Protein precipitation by polyethylene glycol: A generalized model based on hydrodynamic radius

► Model based on PEG hydrodynamic radius corrects the errors of previous models which express PEG molecular weight explicitly. ► Predicts the effects of PEG shape, PEG size, protein size, environmental condition. ► Predictions agree reasonably well with independent solubility data. ► Selection of PEG precipitants should be based on its hydrodynamic radius, not molecular weight. PEGs for protein precipitation are usually classified by molecular weight. The higher molecular weight precipitants are more efficient but result in higher viscosity. Following empirical evidence that the precipitation efficiency is more comprehensively characterized by PEG hydrodynamic radius (rh,PEG) than molecular weight, this paper proposes a model to explicate the significance of rh,PEG. A general expression was formulated to characterize the PEG effect exclusively by rh,PEG. The coefficients of a linearized form were then fitted using empirical solubility data.

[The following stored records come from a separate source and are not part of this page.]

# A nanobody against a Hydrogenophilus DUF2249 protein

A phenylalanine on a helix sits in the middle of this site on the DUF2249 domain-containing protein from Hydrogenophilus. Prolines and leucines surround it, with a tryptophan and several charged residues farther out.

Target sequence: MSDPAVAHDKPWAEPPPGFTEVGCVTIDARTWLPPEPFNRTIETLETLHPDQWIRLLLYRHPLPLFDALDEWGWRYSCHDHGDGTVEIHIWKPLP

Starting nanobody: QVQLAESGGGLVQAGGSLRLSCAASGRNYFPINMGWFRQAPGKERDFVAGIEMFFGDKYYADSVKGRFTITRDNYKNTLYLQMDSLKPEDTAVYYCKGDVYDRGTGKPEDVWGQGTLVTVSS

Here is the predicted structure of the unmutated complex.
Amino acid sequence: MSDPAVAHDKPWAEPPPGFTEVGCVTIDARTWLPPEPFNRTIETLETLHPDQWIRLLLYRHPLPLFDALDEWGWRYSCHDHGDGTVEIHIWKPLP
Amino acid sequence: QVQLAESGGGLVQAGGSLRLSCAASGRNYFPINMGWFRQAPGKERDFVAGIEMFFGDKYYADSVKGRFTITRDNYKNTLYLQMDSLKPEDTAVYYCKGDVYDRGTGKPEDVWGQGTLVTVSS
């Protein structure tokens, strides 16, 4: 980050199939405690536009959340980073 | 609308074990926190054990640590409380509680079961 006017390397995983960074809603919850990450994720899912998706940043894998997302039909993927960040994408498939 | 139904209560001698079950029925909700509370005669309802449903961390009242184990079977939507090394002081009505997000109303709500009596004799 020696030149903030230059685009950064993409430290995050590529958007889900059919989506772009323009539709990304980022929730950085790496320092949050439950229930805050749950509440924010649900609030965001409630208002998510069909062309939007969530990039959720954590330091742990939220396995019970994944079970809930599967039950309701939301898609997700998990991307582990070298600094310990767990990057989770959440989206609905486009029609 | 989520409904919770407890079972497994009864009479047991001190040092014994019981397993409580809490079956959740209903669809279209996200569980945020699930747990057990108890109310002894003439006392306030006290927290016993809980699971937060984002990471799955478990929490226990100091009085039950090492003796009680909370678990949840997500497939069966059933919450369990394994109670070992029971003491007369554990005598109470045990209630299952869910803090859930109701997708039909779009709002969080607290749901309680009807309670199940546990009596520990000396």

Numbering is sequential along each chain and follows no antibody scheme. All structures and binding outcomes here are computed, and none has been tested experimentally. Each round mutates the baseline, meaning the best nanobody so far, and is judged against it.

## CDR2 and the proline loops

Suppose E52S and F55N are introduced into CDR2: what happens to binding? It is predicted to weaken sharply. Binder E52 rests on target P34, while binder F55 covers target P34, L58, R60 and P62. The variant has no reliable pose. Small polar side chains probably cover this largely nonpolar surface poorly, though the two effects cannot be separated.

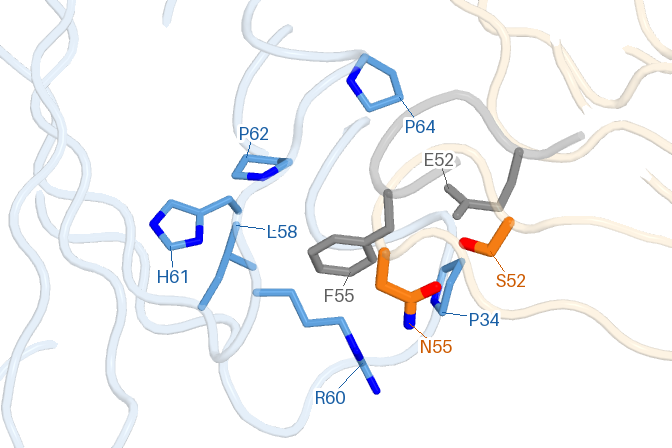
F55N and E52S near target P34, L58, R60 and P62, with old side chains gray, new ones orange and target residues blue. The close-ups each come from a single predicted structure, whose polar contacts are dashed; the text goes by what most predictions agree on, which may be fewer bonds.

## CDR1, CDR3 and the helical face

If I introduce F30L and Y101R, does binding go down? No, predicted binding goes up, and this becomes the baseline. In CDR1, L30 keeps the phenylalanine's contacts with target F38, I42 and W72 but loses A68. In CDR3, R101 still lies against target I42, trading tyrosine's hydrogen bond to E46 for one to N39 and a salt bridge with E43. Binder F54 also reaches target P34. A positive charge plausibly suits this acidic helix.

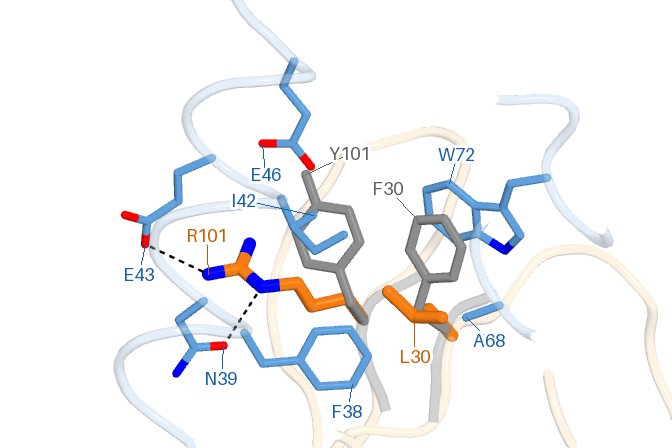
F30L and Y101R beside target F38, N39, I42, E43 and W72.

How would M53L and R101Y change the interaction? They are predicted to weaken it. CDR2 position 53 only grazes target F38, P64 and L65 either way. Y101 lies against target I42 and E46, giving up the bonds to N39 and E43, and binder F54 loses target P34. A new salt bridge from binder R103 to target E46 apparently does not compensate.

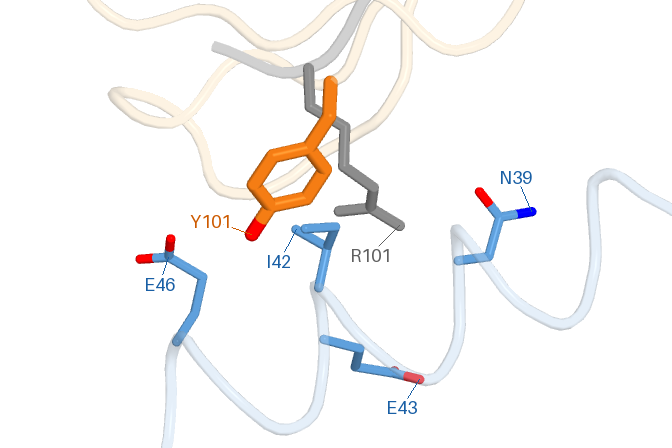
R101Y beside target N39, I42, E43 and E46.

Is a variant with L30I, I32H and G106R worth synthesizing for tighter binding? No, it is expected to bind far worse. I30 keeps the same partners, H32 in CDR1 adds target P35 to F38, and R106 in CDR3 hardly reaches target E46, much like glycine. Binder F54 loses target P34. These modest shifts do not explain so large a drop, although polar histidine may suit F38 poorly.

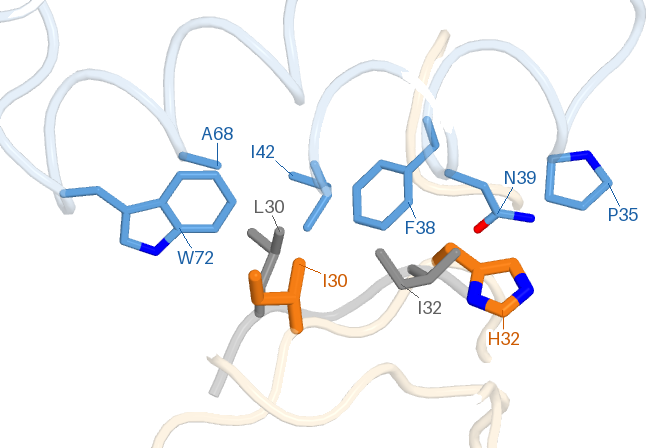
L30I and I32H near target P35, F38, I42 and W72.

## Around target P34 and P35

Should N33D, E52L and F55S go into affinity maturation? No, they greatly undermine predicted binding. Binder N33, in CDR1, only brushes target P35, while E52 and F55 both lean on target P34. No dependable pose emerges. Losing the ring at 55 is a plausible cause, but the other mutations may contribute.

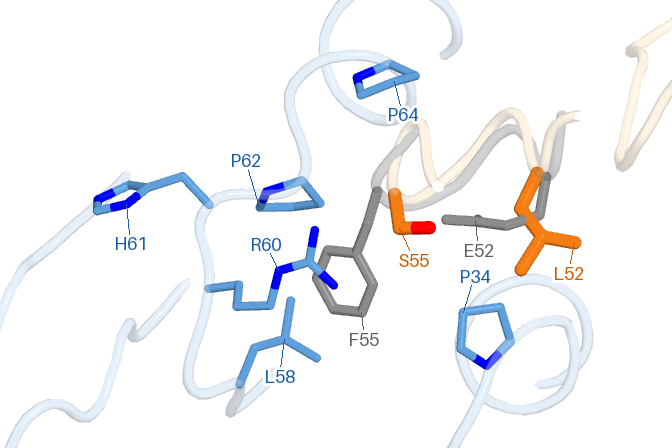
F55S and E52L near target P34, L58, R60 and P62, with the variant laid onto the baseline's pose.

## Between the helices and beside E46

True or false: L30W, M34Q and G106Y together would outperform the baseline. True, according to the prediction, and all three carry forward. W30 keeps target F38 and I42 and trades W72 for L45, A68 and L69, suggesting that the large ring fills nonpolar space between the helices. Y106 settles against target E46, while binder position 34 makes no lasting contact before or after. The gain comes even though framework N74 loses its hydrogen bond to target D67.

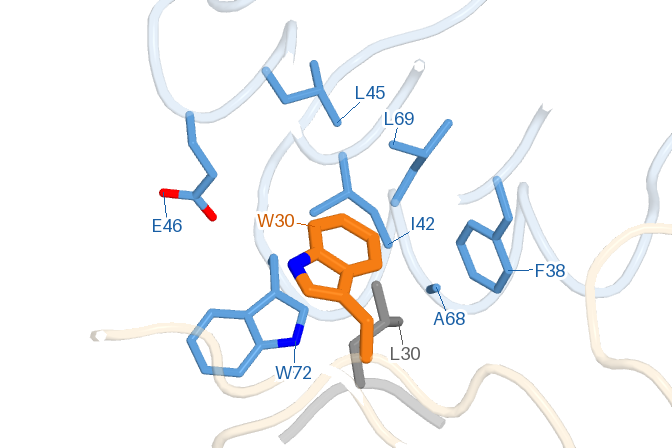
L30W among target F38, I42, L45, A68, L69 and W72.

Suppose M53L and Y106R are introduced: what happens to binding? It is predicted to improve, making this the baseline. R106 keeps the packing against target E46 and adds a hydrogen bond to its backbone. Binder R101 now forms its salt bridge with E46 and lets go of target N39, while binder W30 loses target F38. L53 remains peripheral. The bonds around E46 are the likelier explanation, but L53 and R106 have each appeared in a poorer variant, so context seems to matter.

The result is a simple numerical relation that models the efficiency of general-shaped PEG precipitants as a function of rh,PEG and protein hydrodynamic radius (rh,prot). This equation also explains the effects of environmental conditions and PEG branching. While predictions by the proposed correlation agree reasonably well with independent solubility data, its simplicity gives rise to potential quantitative deviations when involving small proteins, large proteins and protein mixtures. Nonetheless, the model offers a new insight into the precipitation mechanism by clarifying the significance of rh,PEG. This in turn helps to refine the selection criterion for PEG precipitants.